(Stored items from a collection)
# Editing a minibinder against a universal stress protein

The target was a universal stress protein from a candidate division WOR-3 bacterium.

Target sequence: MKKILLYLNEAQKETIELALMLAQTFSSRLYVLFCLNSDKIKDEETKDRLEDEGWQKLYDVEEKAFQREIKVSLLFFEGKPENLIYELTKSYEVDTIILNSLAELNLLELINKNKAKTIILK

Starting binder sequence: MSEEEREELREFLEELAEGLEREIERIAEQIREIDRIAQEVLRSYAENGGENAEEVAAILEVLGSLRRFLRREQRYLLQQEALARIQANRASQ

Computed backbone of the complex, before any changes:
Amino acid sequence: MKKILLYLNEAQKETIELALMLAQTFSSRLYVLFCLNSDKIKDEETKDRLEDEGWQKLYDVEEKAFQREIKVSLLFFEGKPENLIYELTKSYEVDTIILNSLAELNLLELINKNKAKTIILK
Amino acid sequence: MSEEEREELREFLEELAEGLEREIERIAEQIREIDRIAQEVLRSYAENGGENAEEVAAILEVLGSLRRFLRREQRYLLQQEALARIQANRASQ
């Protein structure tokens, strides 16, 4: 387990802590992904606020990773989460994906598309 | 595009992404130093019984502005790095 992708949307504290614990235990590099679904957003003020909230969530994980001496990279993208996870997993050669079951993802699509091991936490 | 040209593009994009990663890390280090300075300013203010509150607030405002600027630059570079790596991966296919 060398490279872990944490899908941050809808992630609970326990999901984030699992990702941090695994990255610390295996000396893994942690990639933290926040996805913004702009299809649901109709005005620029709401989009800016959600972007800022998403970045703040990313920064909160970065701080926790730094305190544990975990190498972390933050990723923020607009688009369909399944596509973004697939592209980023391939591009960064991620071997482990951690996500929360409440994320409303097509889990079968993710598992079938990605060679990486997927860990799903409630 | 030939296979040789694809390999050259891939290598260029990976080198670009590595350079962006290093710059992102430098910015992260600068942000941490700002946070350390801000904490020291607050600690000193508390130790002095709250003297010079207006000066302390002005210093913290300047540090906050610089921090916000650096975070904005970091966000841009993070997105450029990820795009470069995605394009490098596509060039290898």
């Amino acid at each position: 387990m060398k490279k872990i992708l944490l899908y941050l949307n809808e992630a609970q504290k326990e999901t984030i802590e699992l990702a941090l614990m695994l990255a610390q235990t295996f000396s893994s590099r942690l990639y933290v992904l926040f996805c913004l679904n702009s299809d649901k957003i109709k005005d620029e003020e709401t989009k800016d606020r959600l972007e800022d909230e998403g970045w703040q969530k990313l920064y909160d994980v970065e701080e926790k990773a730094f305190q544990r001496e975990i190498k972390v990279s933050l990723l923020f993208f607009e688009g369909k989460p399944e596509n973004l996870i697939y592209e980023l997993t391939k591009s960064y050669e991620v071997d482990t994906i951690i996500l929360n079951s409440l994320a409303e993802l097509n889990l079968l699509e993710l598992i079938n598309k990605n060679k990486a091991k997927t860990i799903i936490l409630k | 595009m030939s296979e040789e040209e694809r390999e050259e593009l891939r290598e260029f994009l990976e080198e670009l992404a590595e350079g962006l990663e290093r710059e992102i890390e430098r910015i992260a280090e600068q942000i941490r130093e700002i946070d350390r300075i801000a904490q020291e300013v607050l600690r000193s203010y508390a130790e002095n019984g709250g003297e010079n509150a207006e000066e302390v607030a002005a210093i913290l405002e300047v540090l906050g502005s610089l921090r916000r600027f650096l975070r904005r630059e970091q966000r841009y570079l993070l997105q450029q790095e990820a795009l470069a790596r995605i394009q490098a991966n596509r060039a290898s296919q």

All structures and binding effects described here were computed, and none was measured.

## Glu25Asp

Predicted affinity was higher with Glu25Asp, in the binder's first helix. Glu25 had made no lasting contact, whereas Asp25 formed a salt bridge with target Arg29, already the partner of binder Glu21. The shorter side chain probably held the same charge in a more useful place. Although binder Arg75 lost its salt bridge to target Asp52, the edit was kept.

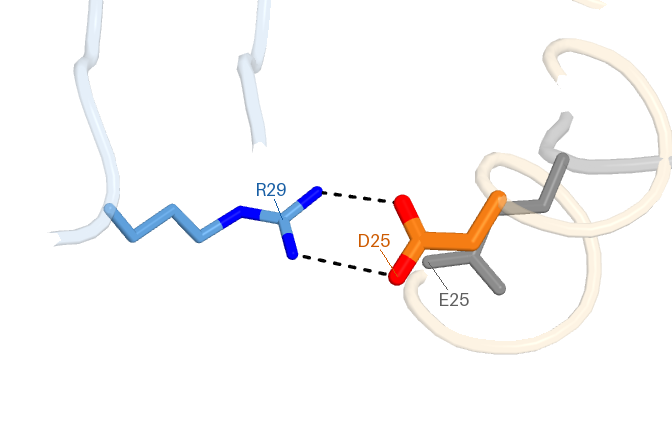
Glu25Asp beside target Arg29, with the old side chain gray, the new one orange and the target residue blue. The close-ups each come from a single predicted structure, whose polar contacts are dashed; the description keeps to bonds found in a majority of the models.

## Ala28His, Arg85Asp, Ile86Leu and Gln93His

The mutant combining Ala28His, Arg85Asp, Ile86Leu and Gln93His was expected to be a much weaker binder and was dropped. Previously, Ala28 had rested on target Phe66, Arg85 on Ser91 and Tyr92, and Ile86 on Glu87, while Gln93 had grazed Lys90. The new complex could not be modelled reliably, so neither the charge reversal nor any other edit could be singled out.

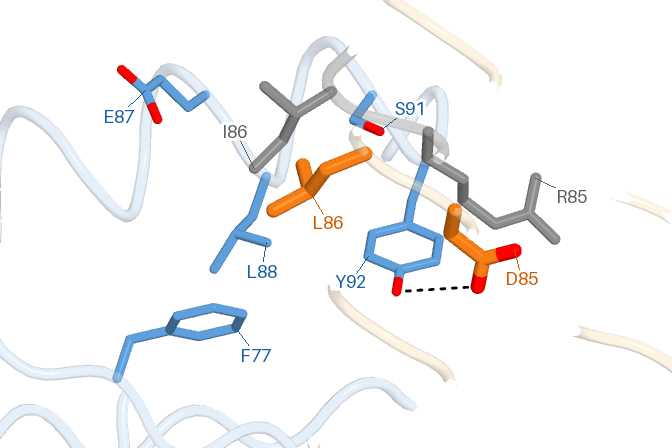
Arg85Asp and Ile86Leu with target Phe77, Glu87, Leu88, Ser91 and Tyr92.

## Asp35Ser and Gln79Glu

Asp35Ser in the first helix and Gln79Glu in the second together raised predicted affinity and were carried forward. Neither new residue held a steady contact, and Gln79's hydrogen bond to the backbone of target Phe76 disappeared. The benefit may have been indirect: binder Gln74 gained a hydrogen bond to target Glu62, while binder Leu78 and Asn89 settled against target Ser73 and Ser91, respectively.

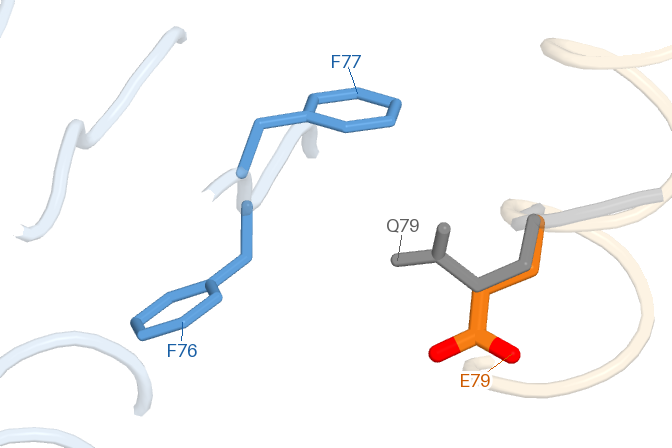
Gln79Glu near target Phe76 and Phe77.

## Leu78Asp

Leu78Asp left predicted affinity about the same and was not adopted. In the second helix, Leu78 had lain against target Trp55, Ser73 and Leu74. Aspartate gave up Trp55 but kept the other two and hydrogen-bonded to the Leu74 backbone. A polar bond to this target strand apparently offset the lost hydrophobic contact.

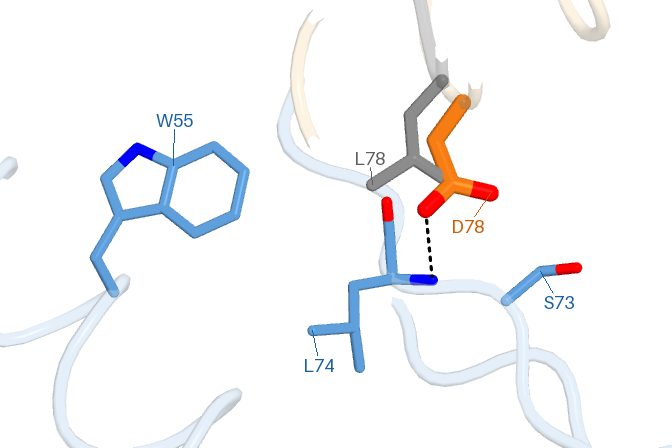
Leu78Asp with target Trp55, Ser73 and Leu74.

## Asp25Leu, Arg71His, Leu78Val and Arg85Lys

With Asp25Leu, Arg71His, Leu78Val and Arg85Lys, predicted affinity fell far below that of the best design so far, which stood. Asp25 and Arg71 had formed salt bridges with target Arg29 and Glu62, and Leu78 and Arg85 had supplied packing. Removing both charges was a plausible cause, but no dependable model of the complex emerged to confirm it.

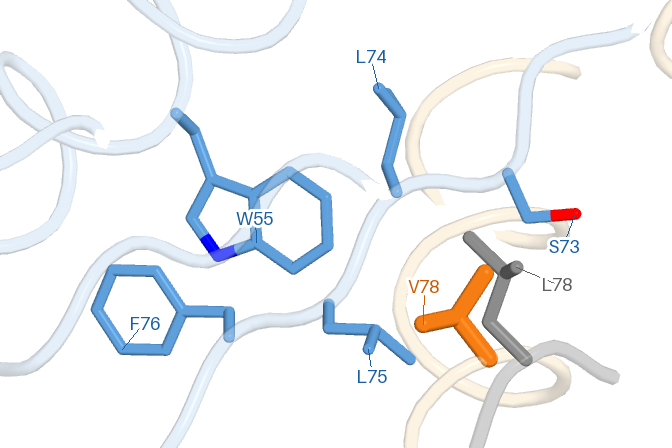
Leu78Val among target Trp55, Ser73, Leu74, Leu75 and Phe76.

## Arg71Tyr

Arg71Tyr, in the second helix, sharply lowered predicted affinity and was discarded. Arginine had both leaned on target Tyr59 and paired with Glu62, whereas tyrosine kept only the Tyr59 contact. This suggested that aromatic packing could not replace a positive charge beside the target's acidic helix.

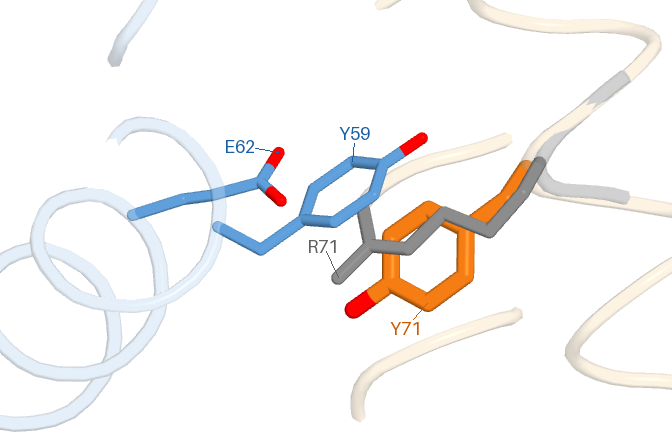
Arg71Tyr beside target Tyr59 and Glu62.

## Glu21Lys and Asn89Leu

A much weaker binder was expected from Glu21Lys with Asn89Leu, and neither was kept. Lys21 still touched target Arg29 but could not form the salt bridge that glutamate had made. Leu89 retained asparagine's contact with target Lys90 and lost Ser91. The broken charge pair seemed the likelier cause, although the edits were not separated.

# Exercise
Your reply must reproduce all of the entries exactly and contain no pictures.

# Exercise answer
# Editing a minibinder against a universal stress protein

The target was a universal stress protein from a candidate division WOR-3 bacterium.

Target sequence: MKKILLYLNEAQKETIELALMLAQTFSSRLYVLFCLNSDKIKDEETKDRLEDEGWQKLYDVEEKAFQREIKVSLLFFEGKPENLIYELTKSYEVDTIILNSLAELNLLELINKNKAKTIILK

Starting binder sequence: MSEEEREELREFLEELAEGLEREIERIAEQIREIDRIAQEVLRSYAENGGENAEEVAAILEVLGSLRRFLRREQRYLLQQEALARIQANRASQ

Computed backbone of the complex, before any changes:
Amino acid sequence: MKKILLYLNEAQKETIELALMLAQTFSSRLYVLFCLNSDKIKDEETKDRLEDEGWQKLYDVEEKAFQREIKVSLLFFEGKPENLIYELTKSYEVDTIILNSLAELNLLELINKNKAKTIILK
Amino acid sequence: MSEEEREELREFLEELAEGLEREIERIAEQIREIDRIAQEVLRSYAENGGENAEEVAAILEVLGSLRRFLRREQRYLLQQEALARIQANRASQ
């Protein structure tokens, strides 16, 4: 387990802590992904606020990773989460994906598309 | 595009992404130093019984502005790095 992708949307504290614990235990590099679904957003003020909230969530994980001496990279993208996870997993050669079951993802699509091991936490 | 040209593009994009990663890390280090300075300013203010509150607030405002600027630059570079790596991966296919 060398490279872990944490899908941050809808992630609970326990999901984030699992990702941090695994990255610390295996000396893994942690990639933290926040996805913004702009299809649901109709005005620029709401989009800016959600972007800022998403970045703040990313920064909160970065701080926790730094305190544990975990190498972390933050990723923020607009688009369909399944596509973004697939592209980023391939591009960064991620071997482990951690996500929360409440994320409303097509889990079968993710598992079938990605060679990486997927860990799903409630 | 030939296979040789694809390999050259891939290598260029990976080198670009590595350079962006290093710059992102430098910015992260600068942000941490700002946070350390801000904490020291607050600690000193508390130790002095709250003297010079207006000066302390002005210093913290300047540090906050610089921090916000650096975070904005970091966000841009993070997105450029990820795009470069995605394009490098596509060039290898």
């Amino acid at each position: 387990m060398k490279k872990i992708l944490l899908y941050l949307n809808e992630a609970q504290k326990e999901t984030i802590e699992l990702a941090l614990m695994l990255a610390q235990t295996f000396s893994s590099r942690l990639y933290v992904l926040f996805c913004l679904n702009s299809d649901k957003i109709k005005d620029e003020e709401t989009k800016d606020r959600l972007e800022d909230e998403g970045w703040q969530k990313l920064y909160d994980v970065e701080e926790k990773a730094f305190q544990r001496e975990i190498k972390v990279s933050l990723l923020f993208f607009e688009g369909k989460p399944e596509n973004l996870i697939y592209e980023l997993t391939k591009s960064y050669e991620v071997d482990t994906i951690i996500l929360n079951s409440l994320a409303e993802l097509n889990l079968l699509e993710l598992i079938n598309k990605n060679k990486a091991k997927t860990i799903i936490l409630k | 595009m030939s296979e040789e040209e694809r390999e050259e593009l891939r290598e260029f994009l990976e080198e670009l992404a590595e350079g962006l990663e290093r710059e992102i890390e430098r910015i992260a280090e600068q942000i941490r130093e700002i946070d350390r300075i801000a904490q020291e300013v607050l600690r000193s203010y508390a130790e002095n019984g709250g003297e010079n509150a207006e000066e302390v607030a002005a210093i913290l405002e300047v540090l906050g502005s610089l921090r916000r600027f650096l975070r904005r630059e970091q966000r841009y570079l993070l997105q450029q790095e990820a795009l470069a790596r995605i394009q490098a991966n596509r060039a290898s296919q």

All structures and binding effects described here were computed, and none was measured.

## Glu25Asp

Predicted affinity was higher with Glu25Asp, in the binder's first helix. Glu25 had made no lasting contact, whereas Asp25 formed a salt bridge with target Arg29, already the partner of binder Glu21. The shorter side chain probably held the same charge in a more useful place. Although binder Arg75 lost its salt bridge to target Asp52, the edit was kept.

Glu25Asp beside target Arg29, with the old side chain gray, the new one orange and the target residue blue. The close-ups each come from a single predicted structure, whose polar contacts are dashed; the description keeps to bonds found in a majority of the models.

## Ala28His, Arg85Asp, Ile86Leu and Gln93His

The mutant combining Ala28His, Arg85Asp, Ile86Leu and Gln93His was expected to be a much weaker binder and was dropped. Previously, Ala28 had rested on target Phe66, Arg85 on Ser91 and Tyr92, and Ile86 on Glu87, while Gln93 had grazed Lys90. The new complex could not be modelled reliably, so neither the charge reversal nor any other edit could be singled out.

Arg85Asp and Ile86Leu with target Phe77, Glu87, Leu88, Ser91 and Tyr92.

## Asp35Ser and Gln79Glu

Asp35Ser in the first helix and Gln79Glu in the second together raised predicted affinity and were carried forward. Neither new residue held a steady contact, and Gln79's hydrogen bond to the backbone of target Phe76 disappeared. The benefit may have been indirect: binder Gln74 gained a hydrogen bond to target Glu62, while binder Leu78 and Asn89 settled against target Ser73 and Ser91, respectively.

Gln79Glu near target Phe76 and Phe77.

## Leu78Asp

Leu78Asp left predicted affinity about the same and was not adopted. In the second helix, Leu78 had lain against target Trp55, Ser73 and Leu74. Aspartate gave up Trp55 but kept the other two and hydrogen-bonded to the Leu74 backbone. A polar bond to this target strand apparently offset the lost hydrophobic contact.

Leu78Asp with target Trp55, Ser73 and Leu74.

## Asp25Leu, Arg71His, Leu78Val and Arg85Lys

With Asp25Leu, Arg71His, Leu78Val and Arg85Lys, predicted affinity fell far below that of the best design so far, which stood. Asp25 and Arg71 had formed salt bridges with target Arg29 and Glu62, and Leu78 and Arg85 had supplied packing. Removing both charges was a plausible cause, but no dependable model of the complex emerged to confirm it.

Leu78Val among target Trp55, Ser73, Leu74, Leu75 and Phe76.

## Arg71Tyr

Arg71Tyr, in the second helix, sharply lowered predicted affinity and was discarded. Arginine had both leaned on target Tyr59 and paired with Glu62, whereas tyrosine kept only the Tyr59 contact. This suggested that aromatic packing could not replace a positive charge beside the target's acidic helix.

Arg71Tyr beside target Tyr59 and Glu62.

## Glu21Lys and Asn89Leu

A much weaker binder was expected from Glu21Lys with Asn89Leu, and neither was kept. Lys21 still touched target Arg29 but could not form the salt bridge that glutamate had made. Leu89 retained asparagine's contact with target Lys90 and lost Ser91. The broken charge pair seemed the likelier cause, although the edits were not separated.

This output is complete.